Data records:
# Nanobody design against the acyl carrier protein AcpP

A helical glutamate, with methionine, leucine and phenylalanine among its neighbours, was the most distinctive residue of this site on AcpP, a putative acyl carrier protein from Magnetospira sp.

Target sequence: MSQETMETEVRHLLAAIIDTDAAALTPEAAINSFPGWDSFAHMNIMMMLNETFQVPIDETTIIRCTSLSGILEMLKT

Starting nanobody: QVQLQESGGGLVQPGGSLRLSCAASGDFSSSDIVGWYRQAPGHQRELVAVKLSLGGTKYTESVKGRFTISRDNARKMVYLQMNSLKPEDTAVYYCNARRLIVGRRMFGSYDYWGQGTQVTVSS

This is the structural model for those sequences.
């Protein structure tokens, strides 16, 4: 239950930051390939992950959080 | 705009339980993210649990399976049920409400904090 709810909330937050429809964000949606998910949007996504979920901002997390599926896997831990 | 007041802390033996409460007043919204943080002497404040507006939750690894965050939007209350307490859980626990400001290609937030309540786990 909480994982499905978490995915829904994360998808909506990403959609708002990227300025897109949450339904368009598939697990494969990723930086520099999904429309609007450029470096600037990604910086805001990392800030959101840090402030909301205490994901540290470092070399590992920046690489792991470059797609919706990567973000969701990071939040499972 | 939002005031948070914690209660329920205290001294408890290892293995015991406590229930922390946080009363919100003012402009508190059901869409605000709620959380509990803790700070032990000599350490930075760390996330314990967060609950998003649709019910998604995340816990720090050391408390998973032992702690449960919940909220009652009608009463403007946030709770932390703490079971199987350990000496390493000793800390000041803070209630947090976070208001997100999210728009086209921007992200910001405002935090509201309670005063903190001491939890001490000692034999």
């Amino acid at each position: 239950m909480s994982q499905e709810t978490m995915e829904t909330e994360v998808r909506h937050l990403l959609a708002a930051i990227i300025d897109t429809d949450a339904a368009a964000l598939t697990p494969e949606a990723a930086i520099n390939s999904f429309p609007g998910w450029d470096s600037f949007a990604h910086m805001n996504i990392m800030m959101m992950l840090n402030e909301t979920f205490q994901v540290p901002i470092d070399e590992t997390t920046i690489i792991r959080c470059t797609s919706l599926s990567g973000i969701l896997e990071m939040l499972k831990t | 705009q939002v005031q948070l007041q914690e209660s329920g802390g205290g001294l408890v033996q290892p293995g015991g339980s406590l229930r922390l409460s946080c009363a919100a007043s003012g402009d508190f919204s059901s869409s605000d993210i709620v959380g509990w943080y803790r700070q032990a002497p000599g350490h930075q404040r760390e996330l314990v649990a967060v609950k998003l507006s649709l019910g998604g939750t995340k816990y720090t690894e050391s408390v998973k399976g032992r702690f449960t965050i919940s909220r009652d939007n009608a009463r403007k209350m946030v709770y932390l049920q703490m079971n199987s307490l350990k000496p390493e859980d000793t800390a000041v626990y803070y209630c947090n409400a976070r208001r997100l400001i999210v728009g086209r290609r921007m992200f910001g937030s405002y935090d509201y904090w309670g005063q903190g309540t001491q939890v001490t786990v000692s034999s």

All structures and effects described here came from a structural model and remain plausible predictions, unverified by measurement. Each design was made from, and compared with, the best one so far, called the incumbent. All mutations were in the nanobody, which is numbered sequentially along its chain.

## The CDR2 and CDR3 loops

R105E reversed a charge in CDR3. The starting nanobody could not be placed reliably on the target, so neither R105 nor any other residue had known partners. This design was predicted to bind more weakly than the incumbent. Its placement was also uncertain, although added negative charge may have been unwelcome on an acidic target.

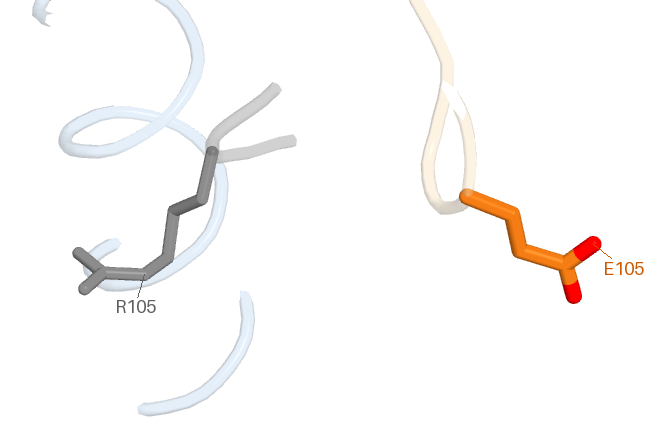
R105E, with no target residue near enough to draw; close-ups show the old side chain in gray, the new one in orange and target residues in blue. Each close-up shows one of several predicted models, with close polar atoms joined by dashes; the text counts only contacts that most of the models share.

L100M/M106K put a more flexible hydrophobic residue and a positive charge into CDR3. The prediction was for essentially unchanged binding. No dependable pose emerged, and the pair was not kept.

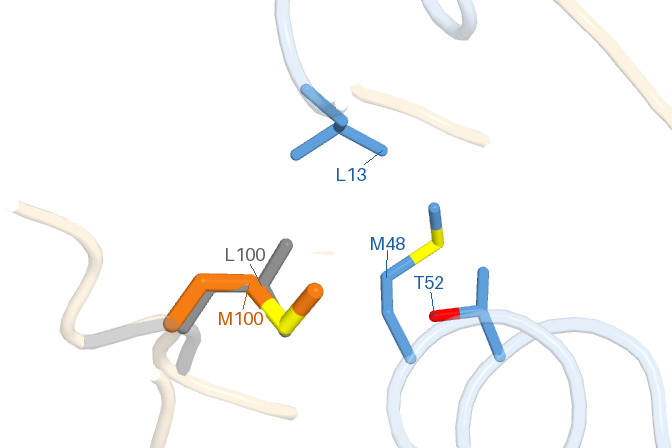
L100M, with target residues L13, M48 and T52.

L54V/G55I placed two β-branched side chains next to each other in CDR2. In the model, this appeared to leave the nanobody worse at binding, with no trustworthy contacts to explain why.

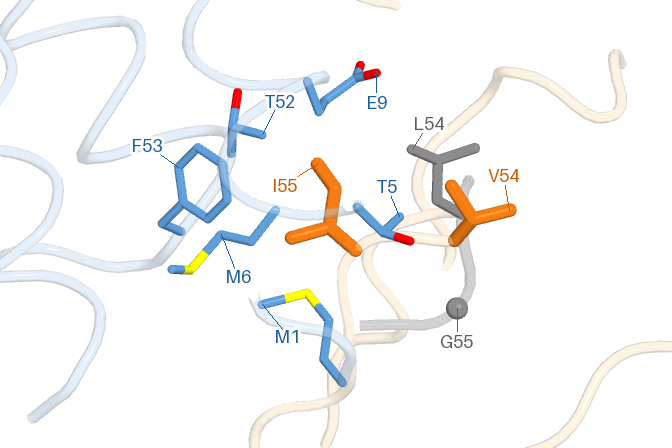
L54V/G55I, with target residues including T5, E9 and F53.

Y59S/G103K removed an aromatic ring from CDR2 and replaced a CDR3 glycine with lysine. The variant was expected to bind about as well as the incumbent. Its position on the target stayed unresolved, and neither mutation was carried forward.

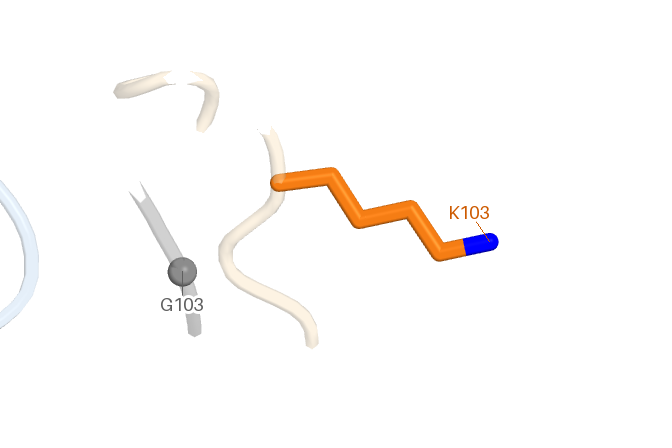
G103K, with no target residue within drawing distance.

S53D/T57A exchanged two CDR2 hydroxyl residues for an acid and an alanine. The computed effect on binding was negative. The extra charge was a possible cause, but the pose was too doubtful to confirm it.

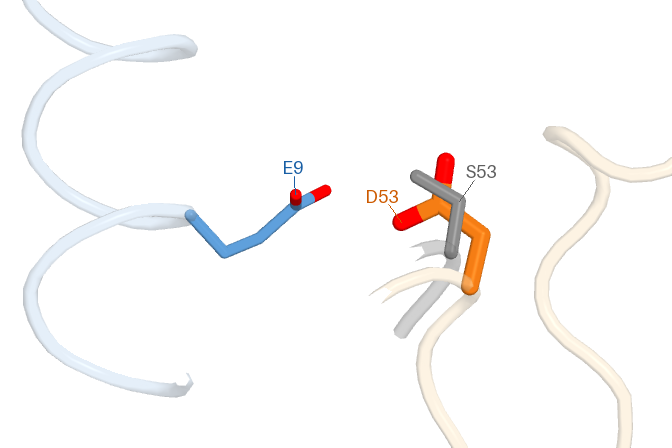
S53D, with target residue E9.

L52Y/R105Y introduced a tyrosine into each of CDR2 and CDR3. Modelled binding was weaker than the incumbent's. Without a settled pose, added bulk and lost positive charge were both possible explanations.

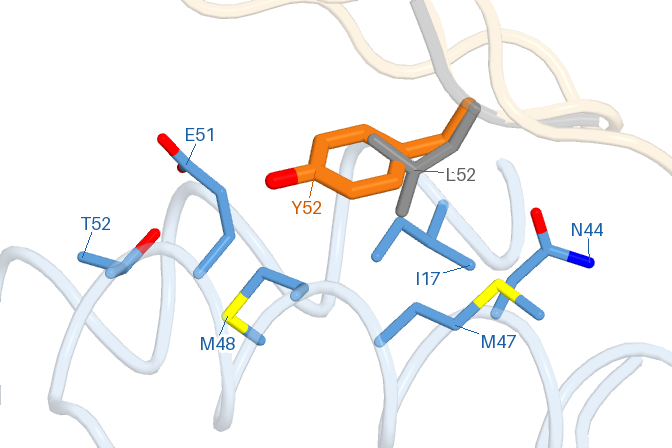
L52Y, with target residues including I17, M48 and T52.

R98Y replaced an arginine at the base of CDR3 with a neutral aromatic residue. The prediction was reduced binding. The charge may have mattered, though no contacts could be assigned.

### ASSIGNED TASK
Repeat the data verbatim, excluding all pictures.

### ANSWER FOR THIS EXERCISE
# Nanobody design against the acyl carrier protein AcpP

A helical glutamate, with methionine, leucine and phenylalanine among its neighbours, was the most distinctive residue of this site on AcpP, a putative acyl carrier protein from Magnetospira sp.

Target sequence: MSQETMETEVRHLLAAIIDTDAAALTPEAAINSFPGWDSFAHMNIMMMLNETFQVPIDETTIIRCTSLSGILEMLKT

Starting nanobody: QVQLQESGGGLVQPGGSLRLSCAASGDFSSSDIVGWYRQAPGHQRELVAVKLSLGGTKYTESVKGRFTISRDNARKMVYLQMNSLKPEDTAVYYCNARRLIVGRRMFGSYDYWGQGTQVTVSS

This is the structural model for those sequences.
């Protein structure tokens, strides 16, 4: 239950930051390939992950959080 | 705009339980993210649990399976049920409400904090 709810909330937050429809964000949606998910949007996504979920901002997390599926896997831990 | 007041802390033996409460007043919204943080002497404040507006939750690894965050939007209350307490859980626990400001290609937030309540786990 909480994982499905978490995915829904994360998808909506990403959609708002990227300025897109949450339904368009598939697990494969990723930086520099999904429309609007450029470096600037990604910086805001990392800030959101840090402030909301205490994901540290470092070399590992920046690489792991470059797609919706990567973000969701990071939040499972 | 939002005031948070914690209660329920205290001294408890290892293995015991406590229930922390946080009363919100003012402009508190059901869409605000709620959380509990803790700070032990000599350490930075760390996330314990967060609950998003649709019910998604995340816990720090050391408390998973032992702690449960919940909220009652009608009463403007946030709770932390703490079971199987350990000496390493000793800390000041803070209630947090976070208001997100999210728009086209921007992200910001405002935090509201309670005063903190001491939890001490000692034999």
């Amino acid at each position: 239950m909480s994982q499905e709810t978490m995915e829904t909330e994360v998808r909506h937050l990403l959609a708002a930051i990227i300025d897109t429809d949450a339904a368009a964000l598939t697990p494969e949606a990723a930086i520099n390939s999904f429309p609007g998910w450029d470096s600037f949007a990604h910086m805001n996504i990392m800030m959101m992950l840090n402030e909301t979920f205490q994901v540290p901002i470092d070399e590992t997390t920046i690489i792991r959080c470059t797609s919706l599926s990567g973000i969701l896997e990071m939040l499972k831990t | 705009q939002v005031q948070l007041q914690e209660s329920g802390g205290g001294l408890v033996q290892p293995g015991g339980s406590l229930r922390l409460s946080c009363a919100a007043s003012g402009d508190f919204s059901s869409s605000d993210i709620v959380g509990w943080y803790r700070q032990a002497p000599g350490h930075q404040r760390e996330l314990v649990a967060v609950k998003l507006s649709l019910g998604g939750t995340k816990y720090t690894e050391s408390v998973k399976g032992r702690f449960t965050i919940s909220r009652d939007n009608a009463r403007k209350m946030v709770y932390l049920q703490m079971n199987s307490l350990k000496p390493e859980d000793t800390a000041v626990y803070y209630c947090n409400a976070r208001r997100l400001i999210v728009g086209r290609r921007m992200f910001g937030s405002y935090d509201y904090w309670g005063q903190g309540t001491q939890v001490t786990v000692s034999s």

All structures and effects described here came from a structural model and remain plausible predictions, unverified by measurement. Each design was made from, and compared with, the best one so far, called the incumbent. All mutations were in the nanobody, which is numbered sequentially along its chain.

## The CDR2 and CDR3 loops

R105E reversed a charge in CDR3. The starting nanobody could not be placed reliably on the target, so neither R105 nor any other residue had known partners. This design was predicted to bind more weakly than the incumbent. Its placement was also uncertain, although added negative charge may have been unwelcome on an acidic target.

R105E, with no target residue near enough to draw; close-ups show the old side chain in gray, the new one in orange and target residues in blue. Each close-up shows one of several predicted models, with close polar atoms joined by dashes; the text counts only contacts that most of the models share.

L100M/M106K put a more flexible hydrophobic residue and a positive charge into CDR3. The prediction was for essentially unchanged binding. No dependable pose emerged, and the pair was not kept.

L100M, with target residues L13, M48 and T52.

L54V/G55I placed two β-branched side chains next to each other in CDR2. In the model, this appeared to leave the nanobody worse at binding, with no trustworthy contacts to explain why.

L54V/G55I, with target residues including T5, E9 and F53.

Y59S/G103K removed an aromatic ring from CDR2 and replaced a CDR3 glycine with lysine. The variant was expected to bind about as well as the incumbent. Its position on the target stayed unresolved, and neither mutation was carried forward.

G103K, with no target residue within drawing distance.

S53D/T57A exchanged two CDR2 hydroxyl residues for an acid and an alanine. The computed effect on binding was negative. The extra charge was a possible cause, but the pose was too doubtful to confirm it.

S53D, with target residue E9.

L52Y/R105Y introduced a tyrosine into each of CDR2 and CDR3. Modelled binding was weaker than the incumbent's. Without a settled pose, added bulk and lost positive charge were both possible explanations.

L52Y, with target residues including I17, M48 and T52.

R98Y replaced an arginine at the base of CDR3 with a neutral aromatic residue. The prediction was reduced binding. The charge may have mattered, though no contacts could be assigned.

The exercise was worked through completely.